Use the best puff paste; roll it pretty thin, and cut it into different shapes, as fancy leads; bake it, and dress each piece upon a dish, in a handsome manner; rub them with a little caramel, to make them stick as you place them; then put some currant jelly all over the top, and make what flower or design you please, with nonpareils of different colors, round it.
Take a stick of vanilla, pound it with two ounces of sugar, and sift both through a silk sieve; mix it with seven ounces of sugar, well dried and pounded, and half a pound of fine sifted flour; then stir in the whites of four eggs, whipped firm, and work the whole together for some minutes.

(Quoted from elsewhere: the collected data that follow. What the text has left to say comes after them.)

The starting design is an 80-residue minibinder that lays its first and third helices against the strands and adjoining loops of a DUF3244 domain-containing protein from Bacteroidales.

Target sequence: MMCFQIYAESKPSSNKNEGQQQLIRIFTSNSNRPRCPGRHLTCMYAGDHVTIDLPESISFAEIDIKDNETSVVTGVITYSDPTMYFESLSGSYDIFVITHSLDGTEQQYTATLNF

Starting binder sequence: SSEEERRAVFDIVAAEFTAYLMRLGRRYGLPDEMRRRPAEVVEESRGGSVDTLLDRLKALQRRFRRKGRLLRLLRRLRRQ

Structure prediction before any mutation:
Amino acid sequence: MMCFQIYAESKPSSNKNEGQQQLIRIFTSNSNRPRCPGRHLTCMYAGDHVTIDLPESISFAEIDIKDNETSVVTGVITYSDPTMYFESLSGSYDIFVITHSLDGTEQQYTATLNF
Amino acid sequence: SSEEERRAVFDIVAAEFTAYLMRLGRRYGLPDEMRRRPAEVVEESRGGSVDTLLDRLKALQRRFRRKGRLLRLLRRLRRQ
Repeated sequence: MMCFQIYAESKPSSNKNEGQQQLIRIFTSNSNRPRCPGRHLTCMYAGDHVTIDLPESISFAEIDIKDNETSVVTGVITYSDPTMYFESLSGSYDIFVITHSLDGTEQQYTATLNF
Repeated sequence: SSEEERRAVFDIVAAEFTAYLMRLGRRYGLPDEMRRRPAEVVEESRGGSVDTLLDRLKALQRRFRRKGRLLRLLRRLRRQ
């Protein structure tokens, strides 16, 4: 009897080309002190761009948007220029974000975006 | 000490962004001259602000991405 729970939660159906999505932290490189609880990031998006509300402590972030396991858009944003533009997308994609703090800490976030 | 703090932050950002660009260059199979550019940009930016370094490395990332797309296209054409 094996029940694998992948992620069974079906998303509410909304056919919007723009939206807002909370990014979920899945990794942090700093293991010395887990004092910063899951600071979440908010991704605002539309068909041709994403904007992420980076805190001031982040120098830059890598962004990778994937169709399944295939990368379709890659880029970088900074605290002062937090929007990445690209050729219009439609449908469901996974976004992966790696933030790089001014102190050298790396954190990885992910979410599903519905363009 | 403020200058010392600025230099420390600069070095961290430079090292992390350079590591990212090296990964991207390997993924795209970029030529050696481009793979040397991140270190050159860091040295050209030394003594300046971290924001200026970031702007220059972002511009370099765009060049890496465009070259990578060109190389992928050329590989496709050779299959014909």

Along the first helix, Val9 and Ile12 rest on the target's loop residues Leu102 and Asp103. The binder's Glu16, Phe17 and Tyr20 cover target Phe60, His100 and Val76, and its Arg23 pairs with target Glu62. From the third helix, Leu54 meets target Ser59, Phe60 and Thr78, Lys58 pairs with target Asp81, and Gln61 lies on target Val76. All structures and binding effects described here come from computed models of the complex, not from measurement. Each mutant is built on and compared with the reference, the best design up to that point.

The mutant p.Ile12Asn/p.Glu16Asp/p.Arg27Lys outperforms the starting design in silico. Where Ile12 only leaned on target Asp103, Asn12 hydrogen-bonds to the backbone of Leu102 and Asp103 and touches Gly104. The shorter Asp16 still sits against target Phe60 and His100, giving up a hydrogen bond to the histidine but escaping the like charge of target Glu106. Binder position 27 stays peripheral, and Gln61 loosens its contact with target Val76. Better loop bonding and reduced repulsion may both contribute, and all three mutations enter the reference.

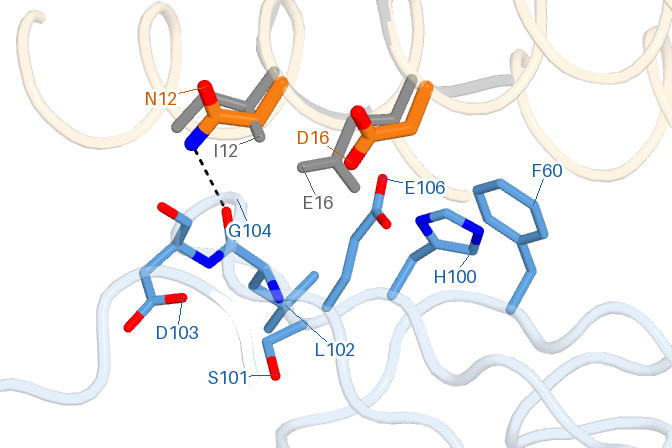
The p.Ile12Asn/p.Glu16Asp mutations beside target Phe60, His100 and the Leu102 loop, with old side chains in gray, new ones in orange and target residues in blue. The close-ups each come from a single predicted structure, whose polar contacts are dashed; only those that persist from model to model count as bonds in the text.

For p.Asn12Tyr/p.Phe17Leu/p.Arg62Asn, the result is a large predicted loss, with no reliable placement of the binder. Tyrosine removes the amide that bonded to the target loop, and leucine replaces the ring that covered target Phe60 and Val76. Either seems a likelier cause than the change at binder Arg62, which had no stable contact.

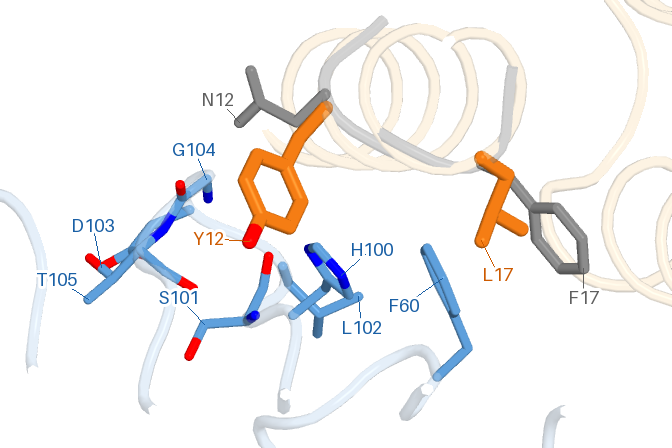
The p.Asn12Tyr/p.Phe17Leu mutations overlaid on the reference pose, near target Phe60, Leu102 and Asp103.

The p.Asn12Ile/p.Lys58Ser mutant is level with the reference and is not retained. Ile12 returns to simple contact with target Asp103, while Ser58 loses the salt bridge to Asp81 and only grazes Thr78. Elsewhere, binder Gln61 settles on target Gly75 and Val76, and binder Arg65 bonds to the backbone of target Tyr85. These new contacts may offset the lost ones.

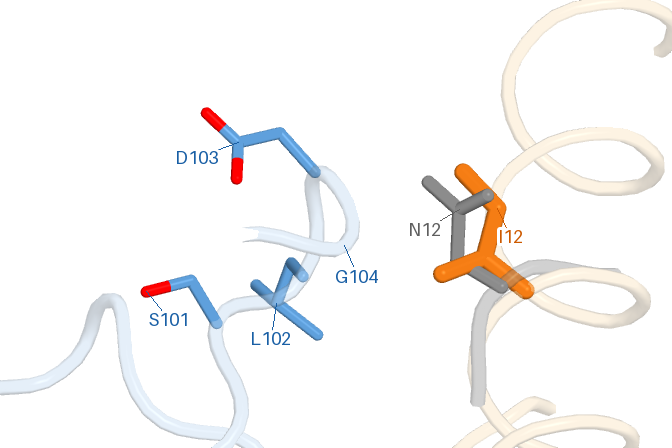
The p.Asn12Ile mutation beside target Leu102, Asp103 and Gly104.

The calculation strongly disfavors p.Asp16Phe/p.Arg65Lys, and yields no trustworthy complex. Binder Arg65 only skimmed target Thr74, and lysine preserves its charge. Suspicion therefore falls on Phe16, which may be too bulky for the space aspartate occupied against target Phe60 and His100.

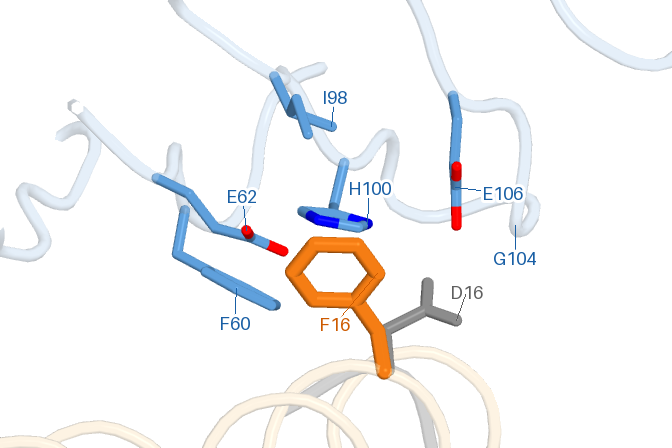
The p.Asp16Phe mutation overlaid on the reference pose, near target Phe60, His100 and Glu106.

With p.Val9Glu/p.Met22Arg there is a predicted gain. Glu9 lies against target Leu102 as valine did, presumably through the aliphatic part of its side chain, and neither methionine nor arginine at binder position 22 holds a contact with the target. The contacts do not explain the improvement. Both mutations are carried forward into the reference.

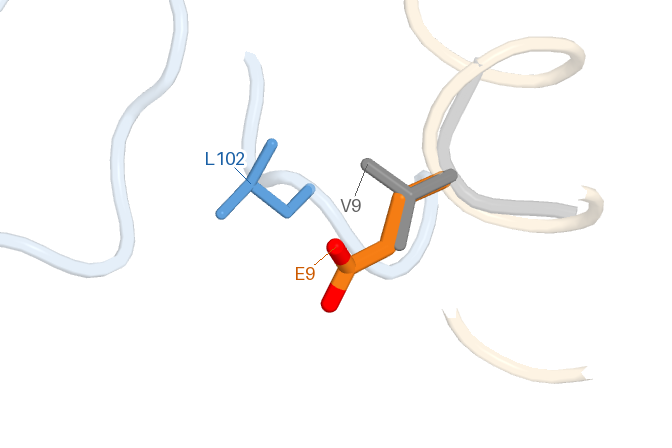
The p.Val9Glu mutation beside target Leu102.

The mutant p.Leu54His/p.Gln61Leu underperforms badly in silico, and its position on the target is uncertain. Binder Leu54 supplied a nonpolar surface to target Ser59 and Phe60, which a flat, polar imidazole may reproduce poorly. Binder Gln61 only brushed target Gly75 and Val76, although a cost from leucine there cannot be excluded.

Heal two large baking-plates of copper, rub them over lightly with virgin wax; when they are cold, take a spoonful of the preparation, and lay it on the plate the same as the spoon-biscuits, taking care to lay them three-quarters of an inch apart; when both plates are full, place them on stools, in the oven or stove; close the top, and lay embers over it, so that the croquettes may be as far removed from the fire as possible; let them remain in this state all night; the next morning put them into a moderate oven, and bake them fifteen or twenty minutes; they should then quit the plate easily, and be of a clear reddish color; remove them from the plates whilst hot. The croquettes may be flavored according to your fancy.

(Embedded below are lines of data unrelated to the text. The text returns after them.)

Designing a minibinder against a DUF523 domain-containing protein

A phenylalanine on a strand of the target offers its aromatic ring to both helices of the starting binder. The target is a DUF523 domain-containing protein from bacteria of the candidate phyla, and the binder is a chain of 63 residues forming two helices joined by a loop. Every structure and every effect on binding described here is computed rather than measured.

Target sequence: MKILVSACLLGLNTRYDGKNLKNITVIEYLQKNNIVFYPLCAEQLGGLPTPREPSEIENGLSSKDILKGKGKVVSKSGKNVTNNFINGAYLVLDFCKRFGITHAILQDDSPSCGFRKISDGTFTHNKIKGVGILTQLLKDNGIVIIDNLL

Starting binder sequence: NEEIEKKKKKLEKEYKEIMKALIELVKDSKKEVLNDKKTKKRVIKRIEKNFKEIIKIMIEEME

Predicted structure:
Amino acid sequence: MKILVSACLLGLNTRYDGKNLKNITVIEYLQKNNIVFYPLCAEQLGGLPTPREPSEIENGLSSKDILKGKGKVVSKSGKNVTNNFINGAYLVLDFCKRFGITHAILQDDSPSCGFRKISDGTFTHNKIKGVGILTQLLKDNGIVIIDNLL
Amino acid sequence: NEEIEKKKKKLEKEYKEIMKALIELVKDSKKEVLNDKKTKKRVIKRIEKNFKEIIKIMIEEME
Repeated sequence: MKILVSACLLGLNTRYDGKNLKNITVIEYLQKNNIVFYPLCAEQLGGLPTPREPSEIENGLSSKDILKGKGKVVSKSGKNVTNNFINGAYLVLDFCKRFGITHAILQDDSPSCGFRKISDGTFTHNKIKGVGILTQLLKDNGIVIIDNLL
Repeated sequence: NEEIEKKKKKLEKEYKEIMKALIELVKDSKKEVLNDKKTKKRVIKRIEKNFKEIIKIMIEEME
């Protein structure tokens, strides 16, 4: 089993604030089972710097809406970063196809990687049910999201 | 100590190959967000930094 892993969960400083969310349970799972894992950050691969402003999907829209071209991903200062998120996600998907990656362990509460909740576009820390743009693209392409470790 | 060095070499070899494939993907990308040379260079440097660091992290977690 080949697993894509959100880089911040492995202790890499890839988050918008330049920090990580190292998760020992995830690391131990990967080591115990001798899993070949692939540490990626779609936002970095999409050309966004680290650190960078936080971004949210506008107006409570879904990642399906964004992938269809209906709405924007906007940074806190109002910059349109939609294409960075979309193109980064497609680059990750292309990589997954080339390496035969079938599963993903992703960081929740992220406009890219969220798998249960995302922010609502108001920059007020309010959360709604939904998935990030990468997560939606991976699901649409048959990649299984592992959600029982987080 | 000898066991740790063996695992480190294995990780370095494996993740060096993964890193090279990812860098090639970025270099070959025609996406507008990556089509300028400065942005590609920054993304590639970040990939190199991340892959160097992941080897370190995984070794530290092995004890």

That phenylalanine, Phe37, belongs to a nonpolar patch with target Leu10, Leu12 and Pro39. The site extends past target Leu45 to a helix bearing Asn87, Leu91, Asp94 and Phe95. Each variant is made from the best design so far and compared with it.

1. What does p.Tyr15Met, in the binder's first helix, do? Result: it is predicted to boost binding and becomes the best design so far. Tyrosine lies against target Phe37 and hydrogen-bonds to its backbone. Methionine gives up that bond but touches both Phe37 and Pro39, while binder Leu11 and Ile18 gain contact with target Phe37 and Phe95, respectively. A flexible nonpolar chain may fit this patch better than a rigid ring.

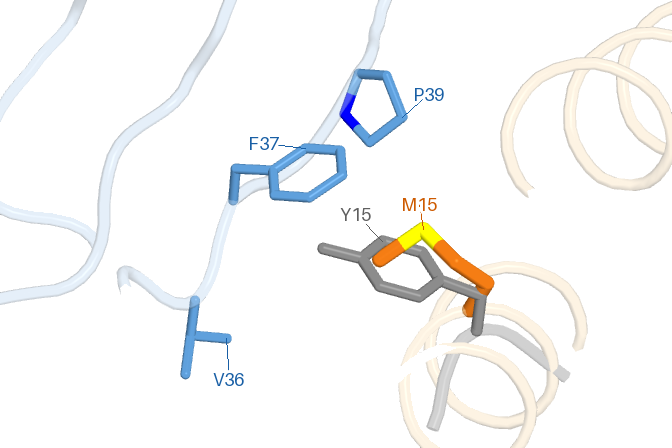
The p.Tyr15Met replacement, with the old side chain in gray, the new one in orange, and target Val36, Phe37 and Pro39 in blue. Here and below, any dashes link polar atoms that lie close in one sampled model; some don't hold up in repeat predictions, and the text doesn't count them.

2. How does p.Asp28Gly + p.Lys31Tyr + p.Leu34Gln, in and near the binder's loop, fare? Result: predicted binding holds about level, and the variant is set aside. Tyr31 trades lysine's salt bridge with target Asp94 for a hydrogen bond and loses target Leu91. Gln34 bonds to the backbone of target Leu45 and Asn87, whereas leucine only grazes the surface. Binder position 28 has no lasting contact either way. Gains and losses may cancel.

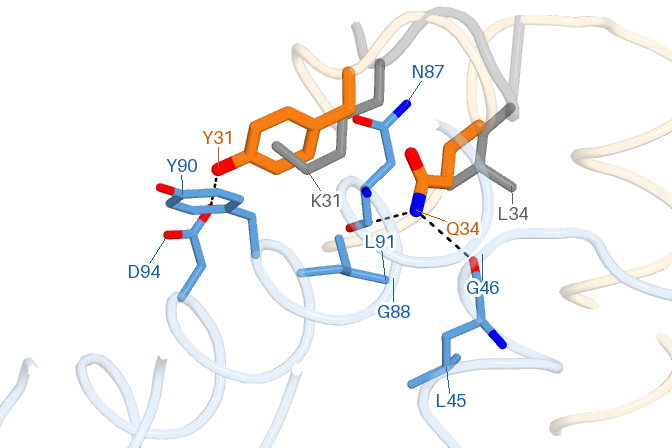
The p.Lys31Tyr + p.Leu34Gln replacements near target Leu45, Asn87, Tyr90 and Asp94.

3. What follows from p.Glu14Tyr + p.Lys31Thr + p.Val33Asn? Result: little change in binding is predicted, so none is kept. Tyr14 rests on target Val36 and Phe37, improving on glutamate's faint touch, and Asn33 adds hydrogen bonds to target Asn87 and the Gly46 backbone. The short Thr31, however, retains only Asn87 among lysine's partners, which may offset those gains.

Pound, in a marble mortar, cold veal and fowl, with a little suet, some chopped lemon-peel, lemon thyme, chives, and parsley. Season with nutmeg, pepper, and salt; mix all well together, and add the yolk of an egg well-beaten; roll it into balls, and dip them into an egg beaten up, then sift bread crumbs over them, and fry them in butter.
Mince some boiled meat very small; add to it some sausage-meat, mashed potatoes, crumbs of bread, soaked in milk, and sweet herbs; make them into a paste, and form it. into little balls; roll them in very fine raspings, and fry them of a nice color. Serve them with sauce piquante.
Mince some cold sweetbreads, which have been dressed, and boil them in a sauce ve-loute; when quite cold, form them into balls, or into rolls, about two inches long; fry and serve them with fried parsley in the middle. Or, make the croquet meat into a rissole. Roll out a piece of thin puff paste, enclose the meat in it, brush it over with a beaten egg, and strew over it grated bread; fry it of a light brown color.